**PROBLEM REQUIREMENTS**.
Would you write out, exactly as they stand, all lines from the one containing "His38 to Phe, overlaid" through the end of the listing below, and only those?

[Opening INFORMATION GIVEN section]

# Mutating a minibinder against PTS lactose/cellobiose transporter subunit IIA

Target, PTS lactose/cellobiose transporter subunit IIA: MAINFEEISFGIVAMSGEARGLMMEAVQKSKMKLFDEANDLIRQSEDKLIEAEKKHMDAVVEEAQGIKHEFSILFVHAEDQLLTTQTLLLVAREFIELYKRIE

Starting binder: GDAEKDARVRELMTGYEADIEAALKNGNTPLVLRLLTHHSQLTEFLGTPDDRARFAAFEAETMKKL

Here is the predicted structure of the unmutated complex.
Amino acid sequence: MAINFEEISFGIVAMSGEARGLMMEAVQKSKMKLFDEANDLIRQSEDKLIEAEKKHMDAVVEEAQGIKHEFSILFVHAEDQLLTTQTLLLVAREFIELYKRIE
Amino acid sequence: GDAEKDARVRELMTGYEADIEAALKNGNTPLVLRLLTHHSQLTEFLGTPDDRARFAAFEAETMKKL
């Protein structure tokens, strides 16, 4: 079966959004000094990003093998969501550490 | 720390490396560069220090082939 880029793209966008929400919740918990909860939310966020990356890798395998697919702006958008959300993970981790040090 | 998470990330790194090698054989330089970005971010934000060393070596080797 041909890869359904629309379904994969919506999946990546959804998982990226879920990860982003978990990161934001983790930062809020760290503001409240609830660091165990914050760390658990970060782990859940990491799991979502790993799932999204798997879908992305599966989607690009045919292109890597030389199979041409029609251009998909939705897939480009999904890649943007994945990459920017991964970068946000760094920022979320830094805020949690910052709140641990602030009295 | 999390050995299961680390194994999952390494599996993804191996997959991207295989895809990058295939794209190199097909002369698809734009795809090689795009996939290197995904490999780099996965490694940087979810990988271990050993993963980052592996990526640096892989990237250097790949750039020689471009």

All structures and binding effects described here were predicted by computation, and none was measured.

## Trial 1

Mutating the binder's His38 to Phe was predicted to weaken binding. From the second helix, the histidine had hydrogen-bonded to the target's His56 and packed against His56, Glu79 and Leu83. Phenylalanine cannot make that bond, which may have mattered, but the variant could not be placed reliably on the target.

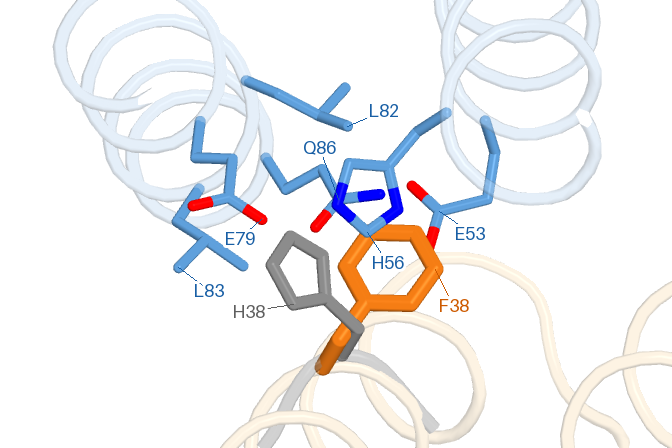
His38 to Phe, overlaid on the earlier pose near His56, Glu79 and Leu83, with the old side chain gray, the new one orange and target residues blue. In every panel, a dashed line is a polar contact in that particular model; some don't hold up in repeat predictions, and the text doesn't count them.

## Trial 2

[Closing INFORMATION GIVEN section]

**WRITTEN REPLY**.
His38 to Phe, overlaid on the earlier pose near His56, Glu79 and Leu83, with the old side chain gray, the new one orange and target residues blue. In every panel, a dashed line is a polar contact in that particular model; some don't hold up in repeat predictions, and the text doesn't count them.

## Trial 2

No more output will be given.